Disclaimer: I don't own A Song of Ice and Fire. I don't own the Iron Bank or Braavos.
Monarck: If you don't like it, it's your opinion but no one forces you to read it.
cristianronald278: Robb will die eventually like everyone else. He's after all human, and humans die, in battle or of old age (though the latter is not happening often in Westeros).
Daenerys can't control her dragons, but the author isn't aware of it, it isn't like she shouted the news from the top of the Meereen pyramids...
As for the Ironborn and the Dothraki, it's GRRM who created these two charming and peaceful cultures (heavy sarcasm). The numbers and the logistics are also all GRRM (I assume that if someone does an impossible thing in the books, then they can do it too in my story). Note that I could be wrong, but I would be pleasantly surprised if similar events don't happen similarly in the Winds of Winter...
raw666: Everyone save the immortal beings has to die sooner or later. Even dragons have and will die of old age.
X59: Victarion was never the brighter Ironborn having existed. He and his brother Euron are playing with forces completely out of their league. Euron doesn't care. Victarion is too idiot to realise it. Both brothers will not see each other again. Though the discussion would be no doubt extremely interesting...

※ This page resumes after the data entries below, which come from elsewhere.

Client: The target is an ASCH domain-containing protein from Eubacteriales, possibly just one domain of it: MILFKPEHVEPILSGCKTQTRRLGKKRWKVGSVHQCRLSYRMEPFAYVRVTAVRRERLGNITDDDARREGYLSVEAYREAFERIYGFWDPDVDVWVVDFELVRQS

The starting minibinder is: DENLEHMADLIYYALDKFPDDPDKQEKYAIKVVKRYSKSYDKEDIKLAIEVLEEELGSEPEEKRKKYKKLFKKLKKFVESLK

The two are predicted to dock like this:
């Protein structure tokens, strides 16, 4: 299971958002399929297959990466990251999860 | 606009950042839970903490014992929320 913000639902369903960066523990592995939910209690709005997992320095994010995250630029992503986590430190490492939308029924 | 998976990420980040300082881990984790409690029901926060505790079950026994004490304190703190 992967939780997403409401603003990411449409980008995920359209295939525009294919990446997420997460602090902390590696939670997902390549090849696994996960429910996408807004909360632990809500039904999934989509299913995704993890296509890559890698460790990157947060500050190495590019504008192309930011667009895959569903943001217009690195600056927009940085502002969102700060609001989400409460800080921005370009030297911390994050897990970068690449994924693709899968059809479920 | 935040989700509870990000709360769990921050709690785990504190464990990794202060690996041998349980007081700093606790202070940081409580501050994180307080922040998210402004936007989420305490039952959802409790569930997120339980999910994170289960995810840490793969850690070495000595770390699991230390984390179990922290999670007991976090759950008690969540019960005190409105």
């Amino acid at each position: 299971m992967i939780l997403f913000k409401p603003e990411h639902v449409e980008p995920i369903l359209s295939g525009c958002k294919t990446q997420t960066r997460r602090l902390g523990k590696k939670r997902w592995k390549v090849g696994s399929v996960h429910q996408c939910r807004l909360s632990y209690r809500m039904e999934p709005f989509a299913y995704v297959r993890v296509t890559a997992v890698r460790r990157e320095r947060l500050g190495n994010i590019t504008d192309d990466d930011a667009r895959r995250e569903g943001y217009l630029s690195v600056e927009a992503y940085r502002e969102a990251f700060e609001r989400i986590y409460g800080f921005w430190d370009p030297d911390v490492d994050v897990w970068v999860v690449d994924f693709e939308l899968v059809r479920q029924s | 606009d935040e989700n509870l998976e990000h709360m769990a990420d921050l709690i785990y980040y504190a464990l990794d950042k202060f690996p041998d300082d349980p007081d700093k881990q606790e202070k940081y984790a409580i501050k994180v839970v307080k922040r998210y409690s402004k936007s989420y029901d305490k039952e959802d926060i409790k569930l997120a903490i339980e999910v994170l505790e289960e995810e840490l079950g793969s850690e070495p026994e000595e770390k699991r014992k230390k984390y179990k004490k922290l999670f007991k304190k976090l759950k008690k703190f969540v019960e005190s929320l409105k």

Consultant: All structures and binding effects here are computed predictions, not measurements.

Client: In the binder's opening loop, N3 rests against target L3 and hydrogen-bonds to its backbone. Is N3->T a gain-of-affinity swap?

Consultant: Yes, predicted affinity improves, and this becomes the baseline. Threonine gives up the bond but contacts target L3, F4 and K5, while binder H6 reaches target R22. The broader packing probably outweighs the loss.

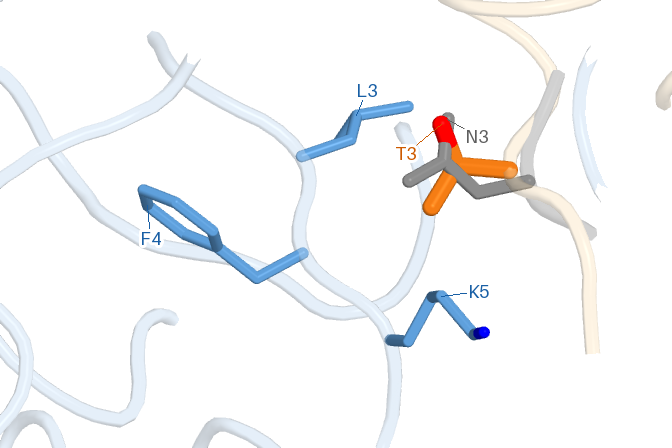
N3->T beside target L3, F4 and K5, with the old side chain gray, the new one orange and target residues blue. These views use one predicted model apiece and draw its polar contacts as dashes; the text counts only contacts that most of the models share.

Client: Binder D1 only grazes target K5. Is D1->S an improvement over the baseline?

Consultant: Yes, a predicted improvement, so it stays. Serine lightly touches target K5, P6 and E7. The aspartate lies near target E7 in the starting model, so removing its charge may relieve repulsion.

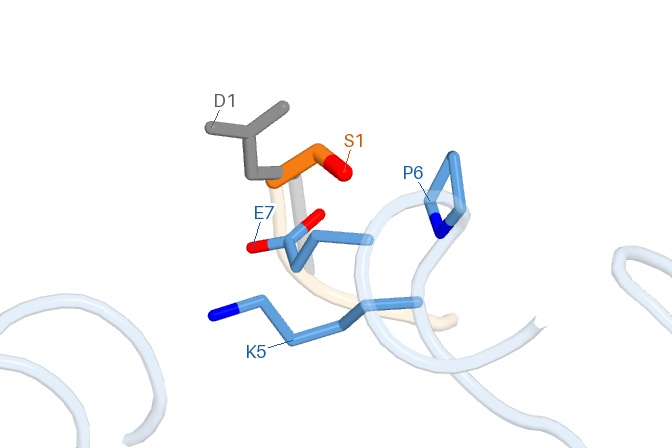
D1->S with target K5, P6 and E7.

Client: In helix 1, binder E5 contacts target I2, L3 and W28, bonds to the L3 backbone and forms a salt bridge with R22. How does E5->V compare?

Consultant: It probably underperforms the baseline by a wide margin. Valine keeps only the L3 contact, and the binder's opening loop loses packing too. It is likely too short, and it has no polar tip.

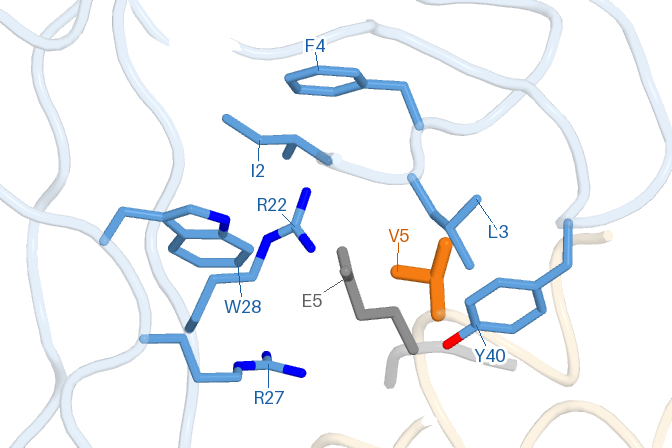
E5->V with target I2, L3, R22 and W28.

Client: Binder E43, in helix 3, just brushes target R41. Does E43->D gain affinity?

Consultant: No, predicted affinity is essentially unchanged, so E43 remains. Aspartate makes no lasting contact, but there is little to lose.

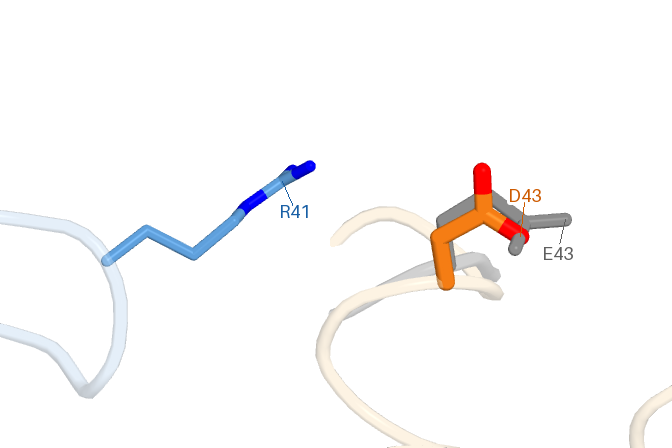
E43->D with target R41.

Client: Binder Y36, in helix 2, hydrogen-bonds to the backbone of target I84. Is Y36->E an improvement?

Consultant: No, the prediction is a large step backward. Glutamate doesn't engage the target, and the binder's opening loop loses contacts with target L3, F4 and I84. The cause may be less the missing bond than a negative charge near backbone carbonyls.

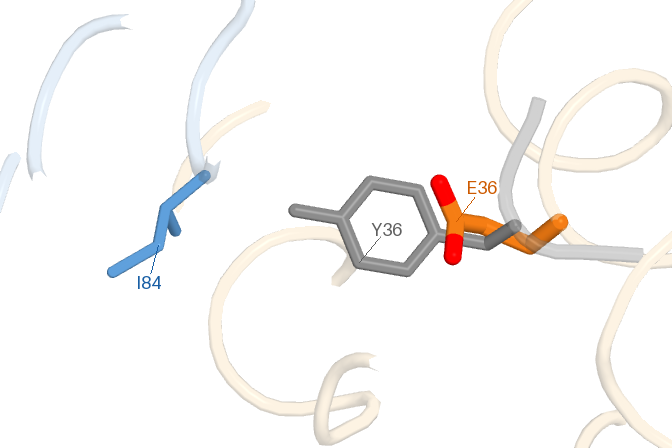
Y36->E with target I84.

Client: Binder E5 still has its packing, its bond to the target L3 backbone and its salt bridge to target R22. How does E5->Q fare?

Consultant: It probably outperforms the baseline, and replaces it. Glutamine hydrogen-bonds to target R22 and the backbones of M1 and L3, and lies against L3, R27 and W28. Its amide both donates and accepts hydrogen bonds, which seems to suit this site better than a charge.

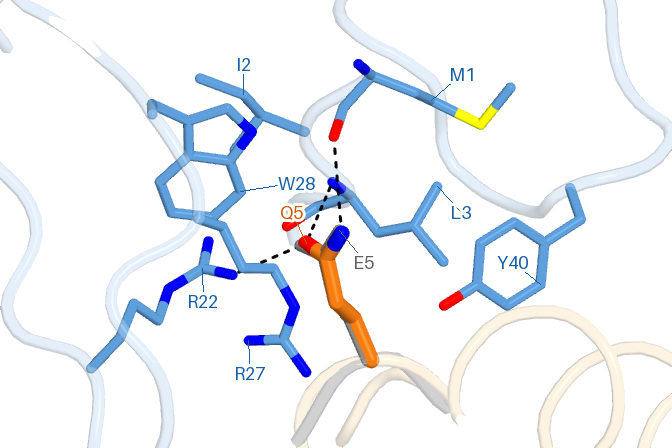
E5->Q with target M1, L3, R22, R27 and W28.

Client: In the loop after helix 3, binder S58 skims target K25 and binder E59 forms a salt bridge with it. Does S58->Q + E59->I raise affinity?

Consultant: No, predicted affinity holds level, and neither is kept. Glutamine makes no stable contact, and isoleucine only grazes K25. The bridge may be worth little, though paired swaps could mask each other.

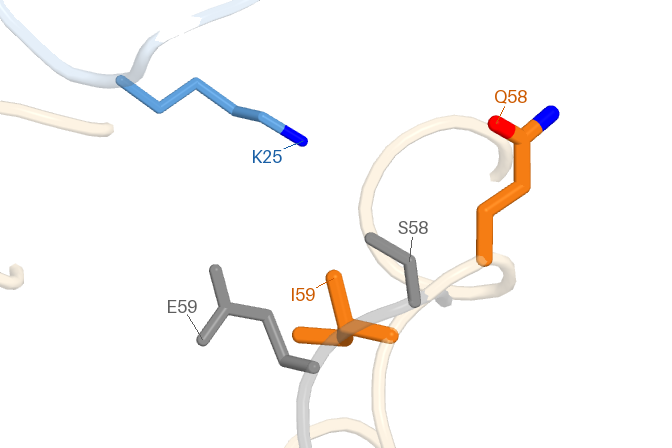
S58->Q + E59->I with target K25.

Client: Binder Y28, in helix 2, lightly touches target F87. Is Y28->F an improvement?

Master of Dragons God: Thanks!
Guest: To pair Robb with Margaery would be very good for both parties, but unlikely to work as long as the Reach continues to change sides each time it's advantageous for them. Northern lords have a deep respect for the oaths they swear, a thing you can't tell a lot about the Tyrells.
Dagmer could have tried to make Victarion listen, but would he have succeeded? The Lord Captain is under the influence of a Red Priest, and so far every person who finds himself in such a situation does things very out of character. As for his attempts at dragon taming, there are going to be a lot of problems...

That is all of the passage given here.